The warm months, the room broiling. My mind torpid and thick. There was not a surface or object that did not feel hot. In winter, the wind roared in the chimney, banged at the windows. One night it was so cold I wondered if it was safe. I ran my hands along the wall and found that the reproduction Constable that hung here when I moved in, and for some reason I never removed, covered a hole right to the outside, cold air streaming through in a circle where a stovepipe must once have been. I heard the gnawing of squirrels in the walls and felt half-mad in the boreal air. The kind of cold encountered by some of the soldiers I had seen. The kind where corneas freeze, teeth shatter, faces are eaten by frost. Those men marching who looked off, only to see what it was. That they had no eyelids. Their eyelids had been torn away from cold.
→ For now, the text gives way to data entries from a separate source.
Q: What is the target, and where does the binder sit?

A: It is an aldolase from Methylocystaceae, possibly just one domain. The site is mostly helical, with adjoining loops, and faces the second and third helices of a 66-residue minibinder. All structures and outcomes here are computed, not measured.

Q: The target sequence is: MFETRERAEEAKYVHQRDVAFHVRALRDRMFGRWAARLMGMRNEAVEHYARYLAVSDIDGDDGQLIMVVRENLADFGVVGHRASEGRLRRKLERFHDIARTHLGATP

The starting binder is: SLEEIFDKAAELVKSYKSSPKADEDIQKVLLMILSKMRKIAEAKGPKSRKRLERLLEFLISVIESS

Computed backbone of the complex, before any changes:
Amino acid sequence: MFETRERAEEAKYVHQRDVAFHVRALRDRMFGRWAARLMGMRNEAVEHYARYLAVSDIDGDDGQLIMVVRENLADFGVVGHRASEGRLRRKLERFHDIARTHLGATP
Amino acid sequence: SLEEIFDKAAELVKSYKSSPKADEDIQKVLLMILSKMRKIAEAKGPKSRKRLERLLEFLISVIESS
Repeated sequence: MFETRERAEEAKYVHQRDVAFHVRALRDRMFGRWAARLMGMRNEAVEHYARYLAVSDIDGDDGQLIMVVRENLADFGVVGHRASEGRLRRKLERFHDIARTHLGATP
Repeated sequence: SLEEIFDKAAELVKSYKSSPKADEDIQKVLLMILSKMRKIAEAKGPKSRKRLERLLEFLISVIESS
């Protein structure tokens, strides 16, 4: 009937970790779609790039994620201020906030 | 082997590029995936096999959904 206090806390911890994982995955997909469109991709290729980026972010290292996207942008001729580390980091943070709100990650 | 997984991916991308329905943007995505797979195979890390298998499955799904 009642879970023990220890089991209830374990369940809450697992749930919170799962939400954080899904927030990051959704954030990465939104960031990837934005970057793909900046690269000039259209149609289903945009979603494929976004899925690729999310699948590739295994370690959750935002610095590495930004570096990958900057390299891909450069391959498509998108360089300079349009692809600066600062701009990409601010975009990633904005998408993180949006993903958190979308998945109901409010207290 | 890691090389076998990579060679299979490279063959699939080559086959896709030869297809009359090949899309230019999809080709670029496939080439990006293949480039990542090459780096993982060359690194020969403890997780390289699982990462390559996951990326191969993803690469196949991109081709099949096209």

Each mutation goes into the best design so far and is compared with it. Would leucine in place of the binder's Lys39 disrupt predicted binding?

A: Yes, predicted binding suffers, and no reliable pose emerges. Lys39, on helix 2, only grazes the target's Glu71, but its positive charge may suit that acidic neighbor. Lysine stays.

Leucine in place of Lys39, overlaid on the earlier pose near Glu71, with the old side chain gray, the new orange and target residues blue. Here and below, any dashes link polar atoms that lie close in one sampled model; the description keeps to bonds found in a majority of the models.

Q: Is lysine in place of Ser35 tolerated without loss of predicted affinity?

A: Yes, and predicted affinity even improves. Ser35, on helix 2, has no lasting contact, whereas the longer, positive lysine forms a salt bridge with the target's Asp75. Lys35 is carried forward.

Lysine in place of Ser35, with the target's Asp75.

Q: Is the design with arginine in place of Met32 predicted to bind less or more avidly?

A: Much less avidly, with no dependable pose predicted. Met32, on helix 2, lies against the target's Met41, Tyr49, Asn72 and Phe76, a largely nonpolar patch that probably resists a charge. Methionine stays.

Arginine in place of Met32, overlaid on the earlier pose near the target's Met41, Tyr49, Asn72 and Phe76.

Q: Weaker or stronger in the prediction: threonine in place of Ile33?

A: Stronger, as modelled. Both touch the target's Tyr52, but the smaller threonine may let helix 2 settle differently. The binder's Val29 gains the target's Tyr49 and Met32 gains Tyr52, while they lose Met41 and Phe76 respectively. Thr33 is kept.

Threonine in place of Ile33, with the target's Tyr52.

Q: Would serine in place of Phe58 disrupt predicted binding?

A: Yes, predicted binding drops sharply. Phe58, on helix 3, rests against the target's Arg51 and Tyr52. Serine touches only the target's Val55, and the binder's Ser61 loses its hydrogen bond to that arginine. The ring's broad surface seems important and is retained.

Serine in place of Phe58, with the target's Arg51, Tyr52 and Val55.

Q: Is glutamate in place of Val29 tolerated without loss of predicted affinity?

I piled everything I owned, including my textbooks, on top of me. A thin layer of ice formed on the washbasin.
If it is cold enough, birds in flight can freeze, and then drop from the sky like stones.
I received my first cheque, a small bursary in the mail. I exchanged the cheque for a bicycle. I rode it through the city, and to the ravines. It was spring. The weakest season here, though small leaves sprouted from trees that had pretended to be dead all winter. There were sudden yellow flowers, and cherry trees with warmed branches clotted in pink bloom.
Professor Tapping and I drank bitter English tea that he sugared heavily in a matching cup ringed with gold. I remember him looking up and saying with warmth and determination, You will accomplish a lot. But you must know your own response to your work, Miss Frame. If you don’t, his teacup clattered delicately, you will miss the reward.